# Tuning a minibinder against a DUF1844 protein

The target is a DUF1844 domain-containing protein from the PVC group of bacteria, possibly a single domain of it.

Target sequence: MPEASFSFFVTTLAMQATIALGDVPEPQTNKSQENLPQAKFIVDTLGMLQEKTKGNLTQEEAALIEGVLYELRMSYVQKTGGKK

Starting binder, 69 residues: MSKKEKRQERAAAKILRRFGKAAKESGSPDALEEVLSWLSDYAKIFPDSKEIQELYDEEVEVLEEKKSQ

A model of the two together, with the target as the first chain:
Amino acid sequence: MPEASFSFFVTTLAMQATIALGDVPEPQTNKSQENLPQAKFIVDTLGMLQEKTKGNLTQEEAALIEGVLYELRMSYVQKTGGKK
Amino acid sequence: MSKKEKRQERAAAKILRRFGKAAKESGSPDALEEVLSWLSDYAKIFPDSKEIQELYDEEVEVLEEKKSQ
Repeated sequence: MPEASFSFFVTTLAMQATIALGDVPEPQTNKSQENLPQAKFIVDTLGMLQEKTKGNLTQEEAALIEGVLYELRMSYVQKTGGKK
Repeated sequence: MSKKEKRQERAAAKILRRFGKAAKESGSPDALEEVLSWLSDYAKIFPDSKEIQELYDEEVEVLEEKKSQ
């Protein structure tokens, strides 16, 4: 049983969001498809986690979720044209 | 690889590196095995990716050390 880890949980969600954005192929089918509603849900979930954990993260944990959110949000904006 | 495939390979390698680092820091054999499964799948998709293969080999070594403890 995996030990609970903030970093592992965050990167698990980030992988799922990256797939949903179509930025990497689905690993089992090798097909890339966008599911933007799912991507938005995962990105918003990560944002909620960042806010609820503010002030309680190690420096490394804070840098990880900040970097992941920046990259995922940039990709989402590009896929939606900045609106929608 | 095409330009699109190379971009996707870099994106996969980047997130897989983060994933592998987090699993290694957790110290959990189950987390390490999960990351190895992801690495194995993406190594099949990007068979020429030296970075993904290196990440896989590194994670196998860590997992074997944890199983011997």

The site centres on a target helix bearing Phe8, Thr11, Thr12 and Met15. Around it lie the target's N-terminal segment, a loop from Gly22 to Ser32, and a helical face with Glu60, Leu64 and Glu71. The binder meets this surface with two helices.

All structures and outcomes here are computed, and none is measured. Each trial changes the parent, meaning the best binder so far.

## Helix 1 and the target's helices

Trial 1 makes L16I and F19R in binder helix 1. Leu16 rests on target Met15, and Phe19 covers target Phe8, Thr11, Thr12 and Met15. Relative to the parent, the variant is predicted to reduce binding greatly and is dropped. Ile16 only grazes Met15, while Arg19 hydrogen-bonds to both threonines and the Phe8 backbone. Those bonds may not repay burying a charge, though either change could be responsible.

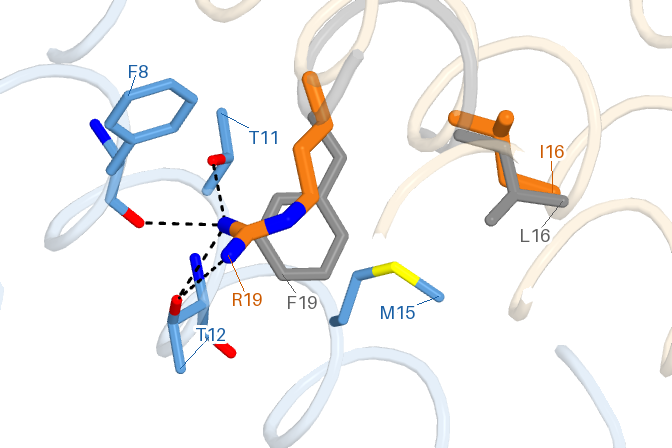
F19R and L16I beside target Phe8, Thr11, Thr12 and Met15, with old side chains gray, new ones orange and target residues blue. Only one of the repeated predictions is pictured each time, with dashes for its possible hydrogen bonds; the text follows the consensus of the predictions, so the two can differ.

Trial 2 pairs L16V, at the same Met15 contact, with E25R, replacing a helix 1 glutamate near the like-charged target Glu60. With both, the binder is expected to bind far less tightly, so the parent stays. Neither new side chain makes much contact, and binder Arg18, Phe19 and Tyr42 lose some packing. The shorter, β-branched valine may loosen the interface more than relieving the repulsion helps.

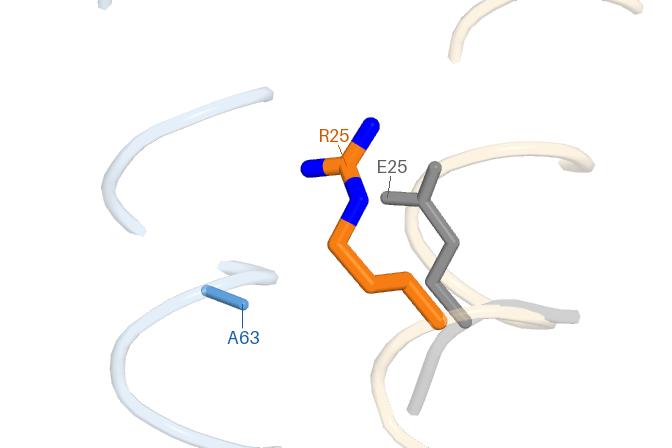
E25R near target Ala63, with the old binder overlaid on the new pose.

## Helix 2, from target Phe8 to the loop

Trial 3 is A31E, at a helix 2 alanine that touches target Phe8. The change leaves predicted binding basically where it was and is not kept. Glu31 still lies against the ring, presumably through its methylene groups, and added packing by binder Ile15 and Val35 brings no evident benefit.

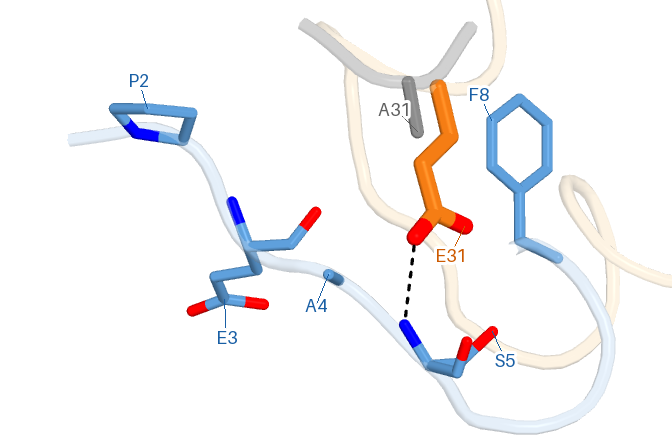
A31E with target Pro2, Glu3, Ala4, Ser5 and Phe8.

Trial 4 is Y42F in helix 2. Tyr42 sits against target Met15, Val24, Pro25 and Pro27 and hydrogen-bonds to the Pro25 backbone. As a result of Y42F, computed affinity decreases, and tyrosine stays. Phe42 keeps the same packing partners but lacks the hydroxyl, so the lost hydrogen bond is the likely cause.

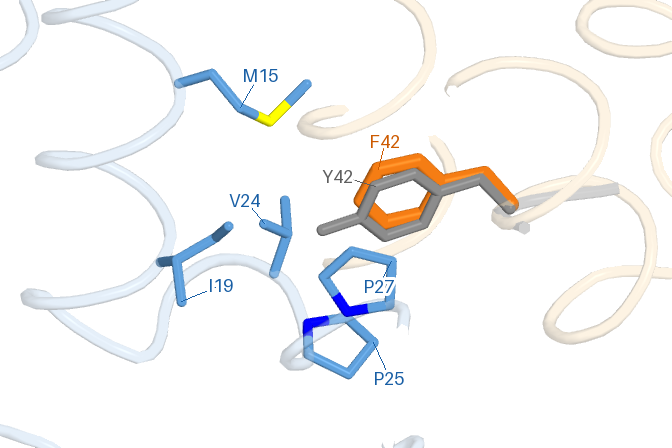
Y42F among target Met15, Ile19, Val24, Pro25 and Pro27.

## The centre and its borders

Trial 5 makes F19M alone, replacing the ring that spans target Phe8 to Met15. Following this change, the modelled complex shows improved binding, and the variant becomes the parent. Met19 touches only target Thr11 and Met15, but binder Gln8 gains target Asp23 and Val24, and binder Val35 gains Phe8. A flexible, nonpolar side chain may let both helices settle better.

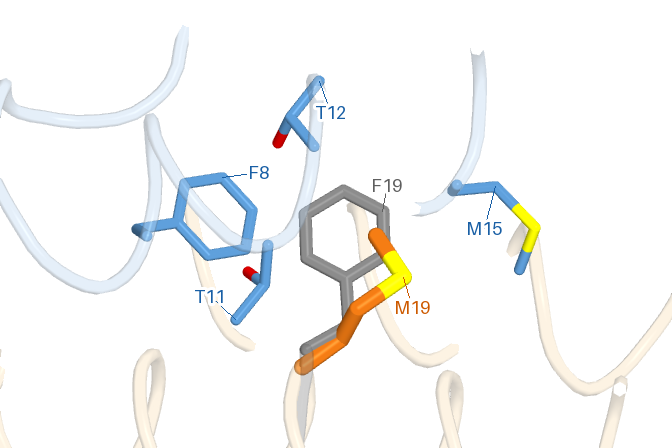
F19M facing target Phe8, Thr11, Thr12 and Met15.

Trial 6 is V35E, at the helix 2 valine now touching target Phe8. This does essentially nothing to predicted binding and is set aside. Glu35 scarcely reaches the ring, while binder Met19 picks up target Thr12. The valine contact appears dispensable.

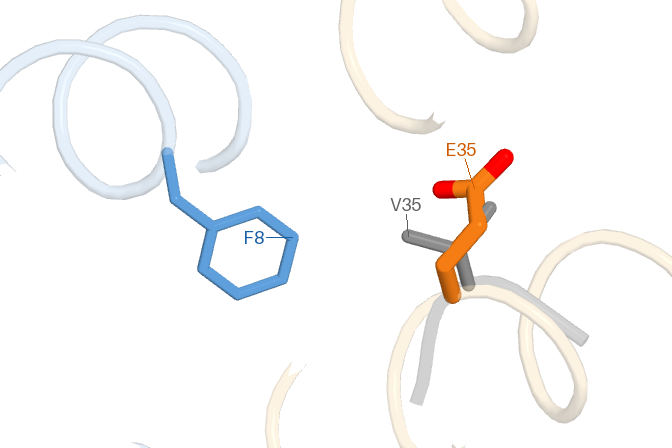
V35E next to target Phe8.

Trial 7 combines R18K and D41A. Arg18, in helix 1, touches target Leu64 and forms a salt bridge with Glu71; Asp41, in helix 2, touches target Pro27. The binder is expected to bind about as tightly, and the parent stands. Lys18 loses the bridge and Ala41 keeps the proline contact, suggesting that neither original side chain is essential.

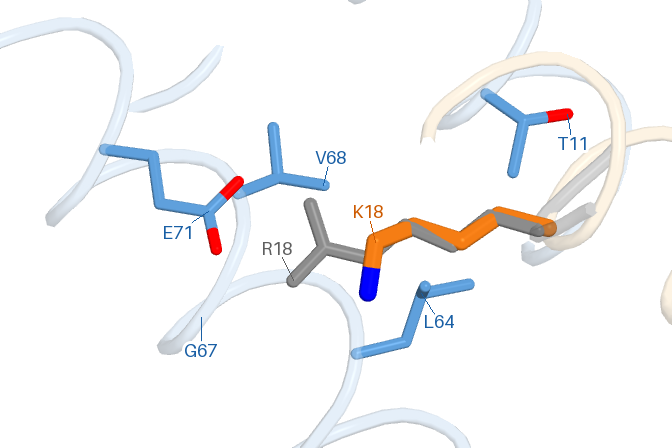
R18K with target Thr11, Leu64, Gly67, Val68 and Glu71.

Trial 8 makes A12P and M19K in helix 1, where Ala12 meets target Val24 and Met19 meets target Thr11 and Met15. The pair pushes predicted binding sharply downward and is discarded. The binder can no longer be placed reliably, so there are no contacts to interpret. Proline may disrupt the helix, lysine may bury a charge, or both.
━━━
What belongs in the answer is each line above from the line with "Trial 1 makes" to the line with "F19R and L16I", inclusive, reproduced exactly and free of pictures.

Trial 1 makes L16I and F19R in binder helix 1. Leu16 rests on target Met15, and Phe19 covers target Phe8, Thr11, Thr12 and Met15. Relative to the parent, the variant is predicted to reduce binding greatly and is dropped. Ile16 only grazes Met15, while Arg19 hydrogen-bonds to both threonines and the Phe8 backbone. Those bonds may not repay burying a charge, though either change could be responsible.

F19R and L16I beside target Phe8, Thr11, Thr12 and Met15, with old side chains gray, new ones orange and target residues blue. Only one of the repeated predictions is pictured each time, with dashes for its possible hydrogen bonds; the text follows the consensus of the predictions, so the two can differ.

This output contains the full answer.